Enviada em 27/05/2020

A música “É preciso saber viver”, da banda Titãs, faz uma reflexão sobre como é necessário que as pessoas saíam de suas inércias para começarem a buscar oportunidades para tornarem seus sonhos em realidades. Embasado nesta interpretação, faz-se possível analisar a importância da participação dos jovens contemporâneos na política brasileira, evidenciando a premência desse grupo social em desviar de suas inércias para conseguirem lutar pelos seus direitos de participarem do campo político nacional. Contudo, entraves como a falta de medidas públicas, somado a falta de um entendimento sobre o assunto, demonstram a situação problemática existente no Brasil, o que dificulta a possibilidade da atuação unitária dos jovens na política.

A priori, é necessário ressaltar o quanto a ausência de medidas públicas afeta diretamente o envolvimento juvenil na política. Em meio a isso, uma analogia ao movimento “Primavera secundarista” faz-se possível, uma vez que, realizada em 2013, demonstra a força de oposição juvenil, frente ao projeto de reorganização escolar do governador de São Paulo.
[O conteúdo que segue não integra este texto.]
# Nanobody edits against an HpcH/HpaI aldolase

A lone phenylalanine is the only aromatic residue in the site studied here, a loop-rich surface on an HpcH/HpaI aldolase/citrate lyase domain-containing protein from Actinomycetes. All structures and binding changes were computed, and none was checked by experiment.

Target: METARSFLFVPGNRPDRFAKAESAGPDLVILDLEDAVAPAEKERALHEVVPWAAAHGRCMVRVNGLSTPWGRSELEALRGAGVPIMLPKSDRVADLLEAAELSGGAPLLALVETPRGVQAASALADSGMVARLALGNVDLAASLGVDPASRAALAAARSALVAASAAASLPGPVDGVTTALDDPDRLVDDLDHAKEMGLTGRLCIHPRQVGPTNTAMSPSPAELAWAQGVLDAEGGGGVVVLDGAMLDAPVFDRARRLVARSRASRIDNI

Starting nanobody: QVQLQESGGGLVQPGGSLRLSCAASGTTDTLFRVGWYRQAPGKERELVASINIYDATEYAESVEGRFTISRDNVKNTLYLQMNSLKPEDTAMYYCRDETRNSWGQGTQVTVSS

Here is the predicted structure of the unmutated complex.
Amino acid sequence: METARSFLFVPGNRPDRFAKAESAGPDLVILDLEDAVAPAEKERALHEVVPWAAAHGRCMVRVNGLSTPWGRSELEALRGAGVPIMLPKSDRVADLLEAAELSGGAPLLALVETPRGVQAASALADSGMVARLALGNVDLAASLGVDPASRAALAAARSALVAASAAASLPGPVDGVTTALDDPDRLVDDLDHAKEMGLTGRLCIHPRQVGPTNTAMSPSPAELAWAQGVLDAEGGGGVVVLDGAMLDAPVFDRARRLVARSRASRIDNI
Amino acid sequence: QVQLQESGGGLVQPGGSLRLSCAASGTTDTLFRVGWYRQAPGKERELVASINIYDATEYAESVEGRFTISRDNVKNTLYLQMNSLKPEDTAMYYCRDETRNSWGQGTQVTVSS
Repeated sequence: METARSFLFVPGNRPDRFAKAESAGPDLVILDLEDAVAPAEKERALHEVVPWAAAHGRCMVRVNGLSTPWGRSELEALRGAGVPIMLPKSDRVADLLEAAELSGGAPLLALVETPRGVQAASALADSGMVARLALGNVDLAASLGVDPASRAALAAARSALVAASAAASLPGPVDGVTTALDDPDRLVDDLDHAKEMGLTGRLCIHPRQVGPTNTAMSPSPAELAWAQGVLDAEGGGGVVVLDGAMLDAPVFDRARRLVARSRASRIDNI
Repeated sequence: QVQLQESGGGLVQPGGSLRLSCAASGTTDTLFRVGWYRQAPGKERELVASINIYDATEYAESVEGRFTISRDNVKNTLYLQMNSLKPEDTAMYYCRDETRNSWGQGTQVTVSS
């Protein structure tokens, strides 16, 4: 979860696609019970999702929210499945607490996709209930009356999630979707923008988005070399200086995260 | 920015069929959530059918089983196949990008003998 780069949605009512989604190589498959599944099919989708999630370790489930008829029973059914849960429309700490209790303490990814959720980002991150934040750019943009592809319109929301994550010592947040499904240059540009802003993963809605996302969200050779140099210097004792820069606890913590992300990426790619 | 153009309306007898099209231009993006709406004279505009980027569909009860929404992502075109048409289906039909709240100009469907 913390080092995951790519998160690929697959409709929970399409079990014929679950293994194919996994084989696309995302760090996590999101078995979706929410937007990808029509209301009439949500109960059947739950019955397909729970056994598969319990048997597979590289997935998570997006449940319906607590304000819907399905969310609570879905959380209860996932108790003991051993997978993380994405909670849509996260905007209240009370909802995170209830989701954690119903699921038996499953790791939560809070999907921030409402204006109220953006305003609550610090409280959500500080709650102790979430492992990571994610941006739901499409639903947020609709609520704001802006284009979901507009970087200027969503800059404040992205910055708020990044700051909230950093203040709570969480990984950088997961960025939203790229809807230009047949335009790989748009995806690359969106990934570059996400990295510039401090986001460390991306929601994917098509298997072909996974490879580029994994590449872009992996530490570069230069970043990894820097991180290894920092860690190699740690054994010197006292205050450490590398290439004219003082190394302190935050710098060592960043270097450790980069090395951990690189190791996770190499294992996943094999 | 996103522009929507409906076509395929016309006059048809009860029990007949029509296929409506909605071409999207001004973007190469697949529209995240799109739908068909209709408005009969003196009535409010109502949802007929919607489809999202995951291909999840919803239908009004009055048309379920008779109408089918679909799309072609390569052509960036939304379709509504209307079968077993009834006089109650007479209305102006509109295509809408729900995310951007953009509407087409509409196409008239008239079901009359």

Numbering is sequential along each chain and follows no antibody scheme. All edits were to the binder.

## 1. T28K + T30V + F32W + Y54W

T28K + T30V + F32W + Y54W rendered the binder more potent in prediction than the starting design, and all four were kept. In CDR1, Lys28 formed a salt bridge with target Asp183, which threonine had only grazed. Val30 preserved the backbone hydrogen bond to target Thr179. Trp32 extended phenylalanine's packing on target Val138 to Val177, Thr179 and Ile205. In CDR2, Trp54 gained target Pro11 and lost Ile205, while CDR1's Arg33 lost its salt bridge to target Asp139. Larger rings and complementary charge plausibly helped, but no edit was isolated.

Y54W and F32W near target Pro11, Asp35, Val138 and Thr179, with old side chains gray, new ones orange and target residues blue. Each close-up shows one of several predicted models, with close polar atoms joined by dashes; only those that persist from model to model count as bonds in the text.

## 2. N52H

Nessa lógica, é possível observar o quanto a juventude está ciente sobre os acontecimentos políticos, e que, para serem ouvidos pelo governo, fazem tais movimentos de grandes proporções. Logo, por meio dessas atitudes, percebe-se o quanto o Brasil necessita de medidas públicas que possam dar voz a esses jovens em departamentos governamentais para que, assim, eles possam evidenciar seus pensamentos e consentimentos, o que é exposto, portanto, como direito constitucional.

Ademais, é viável considerar que a carência de conhecimento sobre a política também propicia a continuidade do entrave já exposto. Nessa linha de pensamento, observa-se que o cidadão, não sendo ensinado pelas escolas ou famílias sobre os princípios políticos e suas relevâncias para a formação de uma melhor sociedade, ele obtém conhecimentos do senso comum (algumas falsas), mas que muitas vezes são colocadas como verdades absolutas, sem mesmo ter um pensamento crítico sobre. E como consequência, ele as devulgam, como explica a teoria “Comportamento de manadas” do filósofo Nietzsche, prejudicando, assim, os jovens de experimentarem o verdadeira sentido da política.
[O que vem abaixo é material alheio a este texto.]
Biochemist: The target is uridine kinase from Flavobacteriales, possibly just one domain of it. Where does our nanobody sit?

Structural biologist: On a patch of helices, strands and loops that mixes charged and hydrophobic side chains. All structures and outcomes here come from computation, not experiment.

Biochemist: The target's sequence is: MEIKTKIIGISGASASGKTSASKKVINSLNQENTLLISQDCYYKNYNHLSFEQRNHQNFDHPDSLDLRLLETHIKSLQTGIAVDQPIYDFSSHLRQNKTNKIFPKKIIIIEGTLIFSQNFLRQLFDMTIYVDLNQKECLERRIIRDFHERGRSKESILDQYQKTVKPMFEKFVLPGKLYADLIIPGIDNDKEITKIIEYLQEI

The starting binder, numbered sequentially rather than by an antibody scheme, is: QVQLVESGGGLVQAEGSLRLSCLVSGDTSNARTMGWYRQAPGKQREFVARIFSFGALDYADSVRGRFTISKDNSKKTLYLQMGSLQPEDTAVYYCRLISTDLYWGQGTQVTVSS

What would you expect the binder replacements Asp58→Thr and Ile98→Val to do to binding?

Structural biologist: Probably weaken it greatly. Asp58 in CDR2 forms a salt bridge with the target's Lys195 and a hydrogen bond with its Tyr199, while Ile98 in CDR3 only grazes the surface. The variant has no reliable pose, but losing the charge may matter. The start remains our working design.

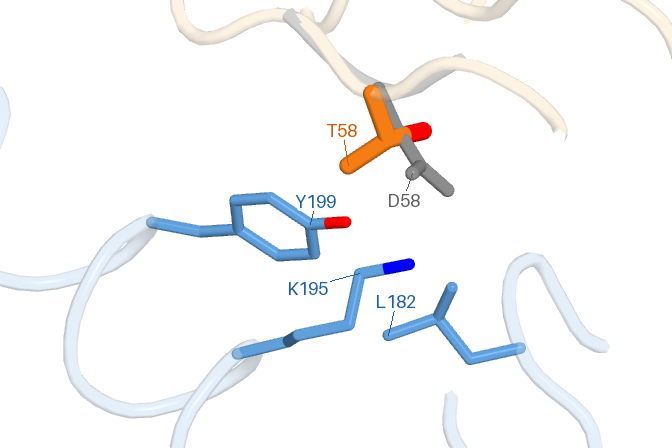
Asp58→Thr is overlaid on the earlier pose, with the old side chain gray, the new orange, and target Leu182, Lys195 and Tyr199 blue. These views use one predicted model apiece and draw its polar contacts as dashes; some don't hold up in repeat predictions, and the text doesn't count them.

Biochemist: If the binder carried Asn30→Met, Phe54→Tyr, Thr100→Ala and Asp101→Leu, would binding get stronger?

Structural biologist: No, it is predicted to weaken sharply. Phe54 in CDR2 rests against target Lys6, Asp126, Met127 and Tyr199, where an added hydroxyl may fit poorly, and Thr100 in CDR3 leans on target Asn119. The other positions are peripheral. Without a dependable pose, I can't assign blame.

Em síntese, medidas exequíveis são necessárias para conterem as problemáticas expostas. Para tanto, é mister que o Governo, em parceria ao Ministério da Educação, amplie a grade curricular escolar, tanto das particulares quanto as públicas, colocando uma matéria específica sobre os princípios da política, aliadas às aulas de Filosofia do ensino média, por meio de aulas teóricas e práticas, para que assim os alunos possam saber sobre importância da política, e possam exigir do governo medidas públicas para sua participação política, demonstrando a força juvenil, como na “Primavera secundarista” de 2013.